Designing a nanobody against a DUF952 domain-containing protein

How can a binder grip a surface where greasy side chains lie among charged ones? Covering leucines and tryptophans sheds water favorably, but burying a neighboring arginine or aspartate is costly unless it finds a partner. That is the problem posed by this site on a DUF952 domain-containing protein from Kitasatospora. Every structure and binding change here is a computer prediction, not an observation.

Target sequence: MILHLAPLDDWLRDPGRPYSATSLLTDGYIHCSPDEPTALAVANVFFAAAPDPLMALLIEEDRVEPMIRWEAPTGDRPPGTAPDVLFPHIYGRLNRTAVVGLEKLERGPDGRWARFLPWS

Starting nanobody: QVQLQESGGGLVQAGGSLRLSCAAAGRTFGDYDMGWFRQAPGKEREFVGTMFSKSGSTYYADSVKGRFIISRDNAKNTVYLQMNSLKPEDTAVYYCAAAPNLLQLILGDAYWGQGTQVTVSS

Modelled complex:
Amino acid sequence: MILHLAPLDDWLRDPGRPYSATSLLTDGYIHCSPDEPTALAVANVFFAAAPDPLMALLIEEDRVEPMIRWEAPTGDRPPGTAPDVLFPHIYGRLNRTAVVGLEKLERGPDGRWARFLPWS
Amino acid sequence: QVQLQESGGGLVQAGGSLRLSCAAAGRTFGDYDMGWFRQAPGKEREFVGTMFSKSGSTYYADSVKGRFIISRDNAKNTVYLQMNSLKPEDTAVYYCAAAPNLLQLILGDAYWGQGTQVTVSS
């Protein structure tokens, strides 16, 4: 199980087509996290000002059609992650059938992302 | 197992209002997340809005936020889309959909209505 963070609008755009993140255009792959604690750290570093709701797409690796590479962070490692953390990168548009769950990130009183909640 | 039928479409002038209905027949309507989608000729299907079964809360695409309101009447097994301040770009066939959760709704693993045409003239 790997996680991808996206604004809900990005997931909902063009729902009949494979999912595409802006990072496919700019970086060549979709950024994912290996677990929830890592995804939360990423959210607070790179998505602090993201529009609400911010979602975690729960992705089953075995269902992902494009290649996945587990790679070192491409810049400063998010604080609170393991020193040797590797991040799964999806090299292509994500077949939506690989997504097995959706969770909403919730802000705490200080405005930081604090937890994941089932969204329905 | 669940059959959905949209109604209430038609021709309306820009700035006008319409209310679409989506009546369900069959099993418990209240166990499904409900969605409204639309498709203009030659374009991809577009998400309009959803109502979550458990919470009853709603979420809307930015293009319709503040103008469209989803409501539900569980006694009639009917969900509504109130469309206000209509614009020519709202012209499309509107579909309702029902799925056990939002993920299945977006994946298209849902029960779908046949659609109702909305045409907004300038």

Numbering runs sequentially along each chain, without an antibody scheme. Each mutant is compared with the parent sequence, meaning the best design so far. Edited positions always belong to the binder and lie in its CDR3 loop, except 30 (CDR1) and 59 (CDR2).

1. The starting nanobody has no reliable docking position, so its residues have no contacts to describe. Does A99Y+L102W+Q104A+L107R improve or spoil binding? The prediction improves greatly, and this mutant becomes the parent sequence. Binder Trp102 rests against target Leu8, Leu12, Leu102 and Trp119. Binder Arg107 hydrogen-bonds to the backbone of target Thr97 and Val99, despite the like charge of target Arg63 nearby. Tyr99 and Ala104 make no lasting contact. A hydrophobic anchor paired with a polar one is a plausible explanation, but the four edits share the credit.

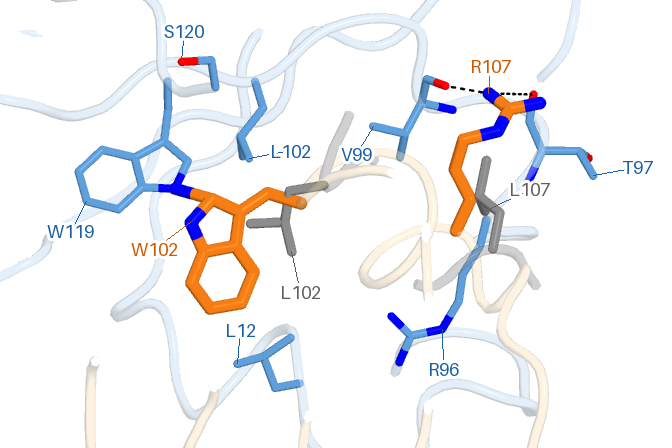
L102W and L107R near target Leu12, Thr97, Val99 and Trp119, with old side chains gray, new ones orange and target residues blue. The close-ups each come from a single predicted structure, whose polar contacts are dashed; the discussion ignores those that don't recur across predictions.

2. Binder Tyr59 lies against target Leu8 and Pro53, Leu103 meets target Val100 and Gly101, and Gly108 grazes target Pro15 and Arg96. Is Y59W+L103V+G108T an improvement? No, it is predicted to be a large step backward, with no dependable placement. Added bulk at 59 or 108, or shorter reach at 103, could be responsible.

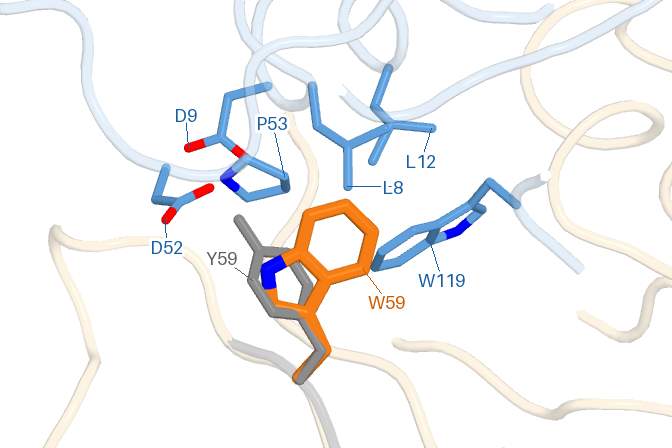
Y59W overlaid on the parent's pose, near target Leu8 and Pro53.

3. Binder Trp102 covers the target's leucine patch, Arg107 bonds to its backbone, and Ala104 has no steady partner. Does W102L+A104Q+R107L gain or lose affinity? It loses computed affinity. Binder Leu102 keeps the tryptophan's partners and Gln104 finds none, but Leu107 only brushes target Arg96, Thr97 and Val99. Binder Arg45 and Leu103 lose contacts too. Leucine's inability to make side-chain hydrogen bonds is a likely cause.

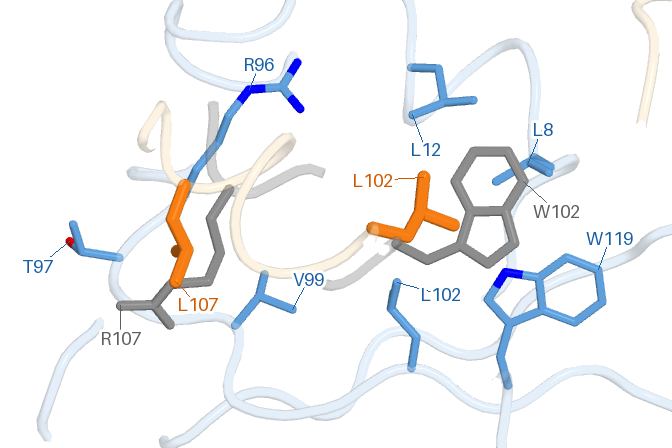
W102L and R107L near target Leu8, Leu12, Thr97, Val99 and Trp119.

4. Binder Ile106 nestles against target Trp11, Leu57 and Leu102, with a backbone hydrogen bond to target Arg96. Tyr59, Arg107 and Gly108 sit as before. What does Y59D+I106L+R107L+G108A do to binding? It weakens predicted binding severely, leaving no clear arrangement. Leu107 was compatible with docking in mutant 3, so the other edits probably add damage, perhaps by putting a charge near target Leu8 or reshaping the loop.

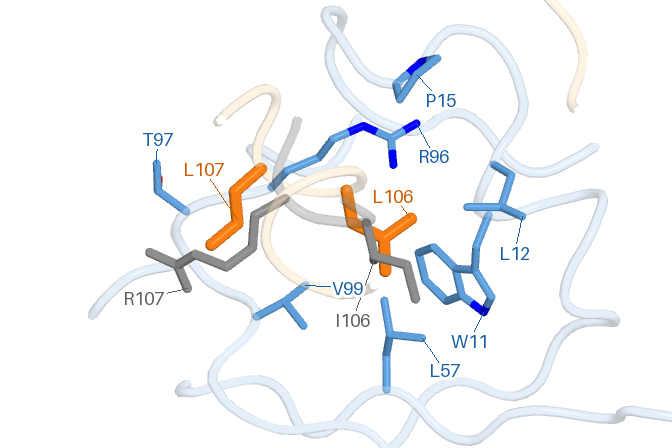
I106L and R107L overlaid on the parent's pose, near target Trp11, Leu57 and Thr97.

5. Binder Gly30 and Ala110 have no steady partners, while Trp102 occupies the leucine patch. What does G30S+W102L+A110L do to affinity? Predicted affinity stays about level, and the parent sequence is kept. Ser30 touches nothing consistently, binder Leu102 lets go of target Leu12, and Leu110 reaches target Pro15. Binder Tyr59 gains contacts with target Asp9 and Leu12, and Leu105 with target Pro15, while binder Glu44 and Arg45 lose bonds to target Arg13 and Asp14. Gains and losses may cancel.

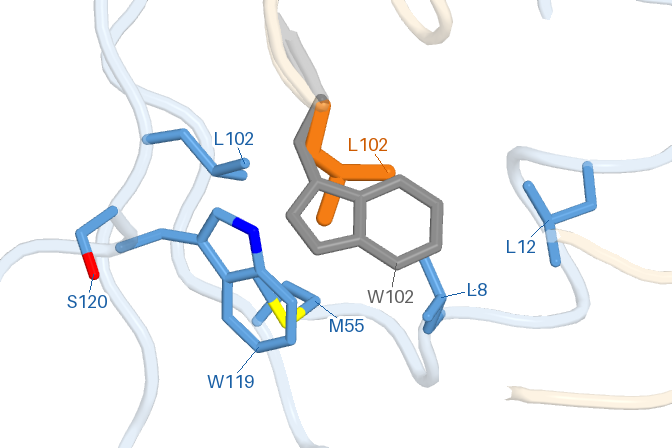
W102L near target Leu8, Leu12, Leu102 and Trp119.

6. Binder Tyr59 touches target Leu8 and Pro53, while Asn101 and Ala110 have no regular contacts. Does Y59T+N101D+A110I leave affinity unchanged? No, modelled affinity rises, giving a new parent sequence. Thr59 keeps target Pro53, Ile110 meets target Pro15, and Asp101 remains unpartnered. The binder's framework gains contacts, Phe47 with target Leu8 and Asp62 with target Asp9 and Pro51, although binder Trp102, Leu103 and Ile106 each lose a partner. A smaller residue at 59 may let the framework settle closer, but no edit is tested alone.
--- --- ---
▶ [Work to be completed]: Retype every record as it stands. None of the pictures should appear.

▶ [Your response]:
Designing a nanobody against a DUF952 domain-containing protein

How can a binder grip a surface where greasy side chains lie among charged ones? Covering leucines and tryptophans sheds water favorably, but burying a neighboring arginine or aspartate is costly unless it finds a partner. That is the problem posed by this site on a DUF952 domain-containing protein from Kitasatospora. Every structure and binding change here is a computer prediction, not an observation.

Target sequence: MILHLAPLDDWLRDPGRPYSATSLLTDGYIHCSPDEPTALAVANVFFAAAPDPLMALLIEEDRVEPMIRWEAPTGDRPPGTAPDVLFPHIYGRLNRTAVVGLEKLERGPDGRWARFLPWS

Starting nanobody: QVQLQESGGGLVQAGGSLRLSCAAAGRTFGDYDMGWFRQAPGKEREFVGTMFSKSGSTYYADSVKGRFIISRDNAKNTVYLQMNSLKPEDTAVYYCAAAPNLLQLILGDAYWGQGTQVTVSS

Modelled complex:
Amino acid sequence: MILHLAPLDDWLRDPGRPYSATSLLTDGYIHCSPDEPTALAVANVFFAAAPDPLMALLIEEDRVEPMIRWEAPTGDRPPGTAPDVLFPHIYGRLNRTAVVGLEKLERGPDGRWARFLPWS
Amino acid sequence: QVQLQESGGGLVQAGGSLRLSCAAAGRTFGDYDMGWFRQAPGKEREFVGTMFSKSGSTYYADSVKGRFIISRDNAKNTVYLQMNSLKPEDTAVYYCAAAPNLLQLILGDAYWGQGTQVTVSS
């Protein structure tokens, strides 16, 4: 199980087509996290000002059609992650059938992302 | 197992209002997340809005936020889309959909209505 963070609008755009993140255009792959604690750290570093709701797409690796590479962070490692953390990168548009769950990130009183909640 | 039928479409002038209905027949309507989608000729299907079964809360695409309101009447097994301040770009066939959760709704693993045409003239 790997996680991808996206604004809900990005997931909902063009729902009949494979999912595409802006990072496919700019970086060549979709950024994912290996677990929830890592995804939360990423959210607070790179998505602090993201529009609400911010979602975690729960992705089953075995269902992902494009290649996945587990790679070192491409810049400063998010604080609170393991020193040797590797991040799964999806090299292509994500077949939506690989997504097995959706969770909403919730802000705490200080405005930081604090937890994941089932969204329905 | 669940059959959905949209109604209430038609021709309306820009700035006008319409209310679409989506009546369900069959099993418990209240166990499904409900969605409204639309498709203009030659374009991809577009998400309009959803109502979550458990919470009853709603979420809307930015293009319709503040103008469209989803409501539900569980006694009639009917969900509504109130469309206000209509614009020519709202012209499309509107579909309702029902799925056990939002993920299945977006994946298209849902029960779908046949659609109702909305045409907004300038």

Numbering runs sequentially along each chain, without an antibody scheme. Each mutant is compared with the parent sequence, meaning the best design so far. Edited positions always belong to the binder and lie in its CDR3 loop, except 30 (CDR1) and 59 (CDR2).

1. The starting nanobody has no reliable docking position, so its residues have no contacts to describe. Does A99Y+L102W+Q104A+L107R improve or spoil binding? The prediction improves greatly, and this mutant becomes the parent sequence. Binder Trp102 rests against target Leu8, Leu12, Leu102 and Trp119. Binder Arg107 hydrogen-bonds to the backbone of target Thr97 and Val99, despite the like charge of target Arg63 nearby. Tyr99 and Ala104 make no lasting contact. A hydrophobic anchor paired with a polar one is a plausible explanation, but the four edits share the credit.

L102W and L107R near target Leu12, Thr97, Val99 and Trp119, with old side chains gray, new ones orange and target residues blue. The close-ups each come from a single predicted structure, whose polar contacts are dashed; the discussion ignores those that don't recur across predictions.

2. Binder Tyr59 lies against target Leu8 and Pro53, Leu103 meets target Val100 and Gly101, and Gly108 grazes target Pro15 and Arg96. Is Y59W+L103V+G108T an improvement? No, it is predicted to be a large step backward, with no dependable placement. Added bulk at 59 or 108, or shorter reach at 103, could be responsible.

Y59W overlaid on the parent's pose, near target Leu8 and Pro53.

3. Binder Trp102 covers the target's leucine patch, Arg107 bonds to its backbone, and Ala104 has no steady partner. Does W102L+A104Q+R107L gain or lose affinity? It loses computed affinity. Binder Leu102 keeps the tryptophan's partners and Gln104 finds none, but Leu107 only brushes target Arg96, Thr97 and Val99. Binder Arg45 and Leu103 lose contacts too. Leucine's inability to make side-chain hydrogen bonds is a likely cause.

W102L and R107L near target Leu8, Leu12, Thr97, Val99 and Trp119.

4. Binder Ile106 nestles against target Trp11, Leu57 and Leu102, with a backbone hydrogen bond to target Arg96. Tyr59, Arg107 and Gly108 sit as before. What does Y59D+I106L+R107L+G108A do to binding? It weakens predicted binding severely, leaving no clear arrangement. Leu107 was compatible with docking in mutant 3, so the other edits probably add damage, perhaps by putting a charge near target Leu8 or reshaping the loop.

I106L and R107L overlaid on the parent's pose, near target Trp11, Leu57 and Thr97.

5. Binder Gly30 and Ala110 have no steady partners, while Trp102 occupies the leucine patch. What does G30S+W102L+A110L do to affinity? Predicted affinity stays about level, and the parent sequence is kept. Ser30 touches nothing consistently, binder Leu102 lets go of target Leu12, and Leu110 reaches target Pro15. Binder Tyr59 gains contacts with target Asp9 and Leu12, and Leu105 with target Pro15, while binder Glu44 and Arg45 lose bonds to target Arg13 and Asp14. Gains and losses may cancel.

W102L near target Leu8, Leu12, Leu102 and Trp119.

6. Binder Tyr59 touches target Leu8 and Pro53, while Asn101 and Ala110 have no regular contacts. Does Y59T+N101D+A110I leave affinity unchanged? No, modelled affinity rises, giving a new parent sequence. Thr59 keeps target Pro53, Ile110 meets target Pro15, and Asp101 remains unpartnered. The binder's framework gains contacts, Phe47 with target Leu8 and Asp62 with target Asp9 and Pro51, although binder Trp102, Leu103 and Ile106 each lose a partner. A smaller residue at 59 may let the framework settle closer, but no edit is tested alone.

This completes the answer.